Anyone, especially inexperienced collectors, can make mistakes. Lumping a valuable card into your box of commons. Buying a card for way more than it’s ever going to be worth. These things happen. It’s one of the ways you learn. So, go ahead: buy football cards by the pack. By hockey cards by the box. Buy basketball card for the star players. No matter what you buy, learn from the following mistakes.
5 Mistakes to Avoid When Collecting Cards
Little errors won’t hurt your collection, or your wallet, too much — but the head-bangers really leave you cringing with regret. In descending order, watch out for these common blunders:
5. Buying too much retail.
Those boxes are easily available at your local big box store. They even seem inexpensive. Ultimately, unless you’re looking for full sets, which no longer appreciate in value, you’re wasting your money. Even though unopened boxes of wax packs may net you a single card worth keeping, you’re going to end up with lots and lots of commons worth less than a stick of bubble gum. It’s OK to buy football cards for fun, but you’re better off saving your money for the cards you really want. Build a collection of players, not seasons. Another great way to find rare sports cards is bidding in online sports auctions
4. Storing your collection in an unsafe location.

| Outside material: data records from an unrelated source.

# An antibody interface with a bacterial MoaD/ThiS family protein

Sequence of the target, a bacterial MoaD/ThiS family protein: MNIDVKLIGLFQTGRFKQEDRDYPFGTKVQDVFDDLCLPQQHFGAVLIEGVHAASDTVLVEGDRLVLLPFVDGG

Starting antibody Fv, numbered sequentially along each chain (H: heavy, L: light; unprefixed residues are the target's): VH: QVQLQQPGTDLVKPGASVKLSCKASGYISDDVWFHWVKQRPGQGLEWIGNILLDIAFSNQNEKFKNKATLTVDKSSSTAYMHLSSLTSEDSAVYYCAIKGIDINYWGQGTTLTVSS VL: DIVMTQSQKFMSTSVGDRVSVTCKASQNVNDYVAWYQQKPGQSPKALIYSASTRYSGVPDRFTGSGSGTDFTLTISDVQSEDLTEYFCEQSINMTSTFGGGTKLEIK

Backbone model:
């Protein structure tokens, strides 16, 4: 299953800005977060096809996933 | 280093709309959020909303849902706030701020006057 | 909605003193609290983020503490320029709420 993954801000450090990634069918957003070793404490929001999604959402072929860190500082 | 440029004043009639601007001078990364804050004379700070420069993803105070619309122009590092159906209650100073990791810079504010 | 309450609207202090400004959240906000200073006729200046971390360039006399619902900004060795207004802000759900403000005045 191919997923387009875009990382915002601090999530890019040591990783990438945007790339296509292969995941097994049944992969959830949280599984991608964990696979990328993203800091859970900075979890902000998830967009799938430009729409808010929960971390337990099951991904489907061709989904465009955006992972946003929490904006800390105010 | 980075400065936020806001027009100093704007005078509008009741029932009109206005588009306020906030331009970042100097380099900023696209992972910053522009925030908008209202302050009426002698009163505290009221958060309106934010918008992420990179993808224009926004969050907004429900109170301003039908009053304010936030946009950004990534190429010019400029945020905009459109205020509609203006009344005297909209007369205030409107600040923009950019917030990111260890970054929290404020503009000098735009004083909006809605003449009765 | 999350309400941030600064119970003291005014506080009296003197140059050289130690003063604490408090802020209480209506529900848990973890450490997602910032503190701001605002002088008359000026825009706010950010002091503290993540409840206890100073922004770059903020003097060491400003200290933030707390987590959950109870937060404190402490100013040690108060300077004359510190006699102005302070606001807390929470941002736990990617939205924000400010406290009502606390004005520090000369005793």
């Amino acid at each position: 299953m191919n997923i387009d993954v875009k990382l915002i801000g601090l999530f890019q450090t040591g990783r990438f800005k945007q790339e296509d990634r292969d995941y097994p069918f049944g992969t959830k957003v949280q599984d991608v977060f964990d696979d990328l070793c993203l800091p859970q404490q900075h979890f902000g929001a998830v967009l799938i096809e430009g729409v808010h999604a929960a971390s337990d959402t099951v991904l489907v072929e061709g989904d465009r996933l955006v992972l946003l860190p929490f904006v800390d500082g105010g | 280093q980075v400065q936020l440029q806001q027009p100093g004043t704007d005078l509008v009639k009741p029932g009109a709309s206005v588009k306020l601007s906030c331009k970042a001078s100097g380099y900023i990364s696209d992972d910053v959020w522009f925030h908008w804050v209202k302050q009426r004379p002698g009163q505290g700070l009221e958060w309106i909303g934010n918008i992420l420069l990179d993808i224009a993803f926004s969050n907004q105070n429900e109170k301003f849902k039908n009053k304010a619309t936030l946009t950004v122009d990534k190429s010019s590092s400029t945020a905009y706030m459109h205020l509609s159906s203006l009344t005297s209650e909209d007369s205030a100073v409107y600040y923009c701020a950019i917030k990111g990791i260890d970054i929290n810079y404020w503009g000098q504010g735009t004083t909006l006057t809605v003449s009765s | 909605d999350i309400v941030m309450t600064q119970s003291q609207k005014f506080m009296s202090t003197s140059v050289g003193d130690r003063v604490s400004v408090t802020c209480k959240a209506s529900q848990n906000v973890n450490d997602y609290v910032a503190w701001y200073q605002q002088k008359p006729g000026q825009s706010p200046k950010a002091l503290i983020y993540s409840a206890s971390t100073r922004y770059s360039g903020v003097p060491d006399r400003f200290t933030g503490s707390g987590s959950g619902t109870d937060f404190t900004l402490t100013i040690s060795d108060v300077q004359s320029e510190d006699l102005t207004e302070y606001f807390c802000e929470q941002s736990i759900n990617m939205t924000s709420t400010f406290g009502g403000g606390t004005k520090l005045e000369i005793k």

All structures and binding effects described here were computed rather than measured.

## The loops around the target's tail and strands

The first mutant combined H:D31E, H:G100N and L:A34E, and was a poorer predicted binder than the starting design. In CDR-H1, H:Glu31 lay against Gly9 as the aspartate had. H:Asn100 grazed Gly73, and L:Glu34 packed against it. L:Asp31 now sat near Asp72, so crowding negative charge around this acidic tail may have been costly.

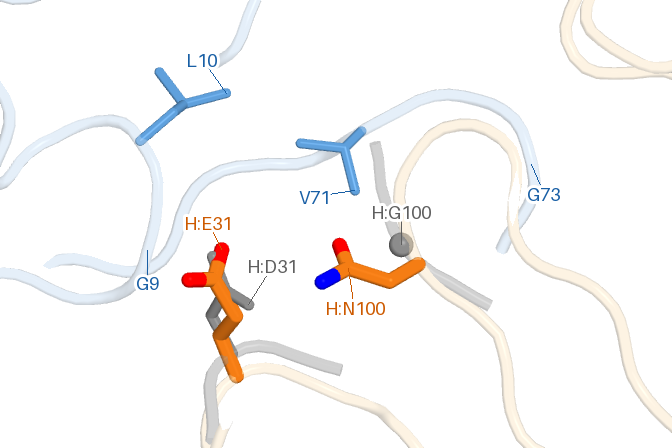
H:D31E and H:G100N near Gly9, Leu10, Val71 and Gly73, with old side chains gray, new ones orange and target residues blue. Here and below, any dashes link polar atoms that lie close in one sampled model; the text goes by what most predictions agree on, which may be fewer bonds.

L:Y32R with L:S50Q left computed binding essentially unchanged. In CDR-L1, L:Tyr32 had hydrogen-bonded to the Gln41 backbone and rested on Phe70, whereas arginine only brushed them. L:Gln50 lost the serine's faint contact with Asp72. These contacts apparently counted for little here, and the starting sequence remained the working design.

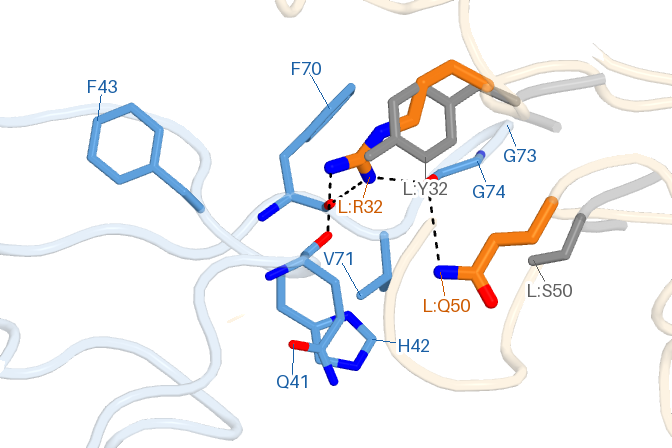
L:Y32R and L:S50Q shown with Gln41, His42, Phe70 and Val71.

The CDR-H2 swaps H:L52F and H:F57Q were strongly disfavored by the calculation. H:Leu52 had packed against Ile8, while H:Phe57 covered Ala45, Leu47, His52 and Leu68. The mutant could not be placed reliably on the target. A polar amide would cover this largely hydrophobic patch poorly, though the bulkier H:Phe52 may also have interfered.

You’ve got a lot invested in your cards, both financially and emotionally. You buy hockey cards every year to add to your collection, and now it’s grown too large to hide under your bed. If you store your cards in cardboard boxes in the basement, you risk disaster. A leak, a flood or a broken water main could spell devastation. Don’t do that to yourself. Store your cards properly and in a safe place, where the risk of damage from water, humidity or fire is minimal. See our article: 3 Tips for Protecting Your Sports Card Investment
3. Picking one player to collect.
While it may be fun — although expensive — to decide to collect all cards of LeBron James
, for example, it’s also a little dangerous. You’re not just investing in his career; you’re investing in his personality, too. You want others to buy basketball cards
of his career; that’s what gives them value. For James, it’s good so far, but for every James, there are 10 players who never made it or got injured. The point is not to put all your eggs in one basket. Spread your risk around.
Approaching the hobby as a business. If you think of your cards as assets to buy and sell, you may make a small profit, but you’ll be missing the greatest charm of the hobby. Buy baseball cards because you love the sport. Get the players you’ve always admired. If you find a card you really like, you don’t have to sell it unless it becomes so valuable you can buy a house with it —which is unlikely. Investments are fine, but there are countless stories of “the card that got away.”
Besides, if you sell a valuable card for potential, you have the potential of losing out, too. Be a fan first; it makes a difference.
1. Jumping right into card collecting.
Learn the hobby before you start. Talk to shop owners and participate in online forums. There’s a lot to learn: grading, value, potential and risk. Some cards continue to go up in value while others skyrocket in price before falling back to earth. Do you buy baseball cards because of the history? Do buy hockey cards because they’re not so popular? Do you buy basketball cards to ride the tide of popularity? Do you sell while the market is hot or bet that the price continues to climb? Learn all you can to become a successful —and happy — sports card collector.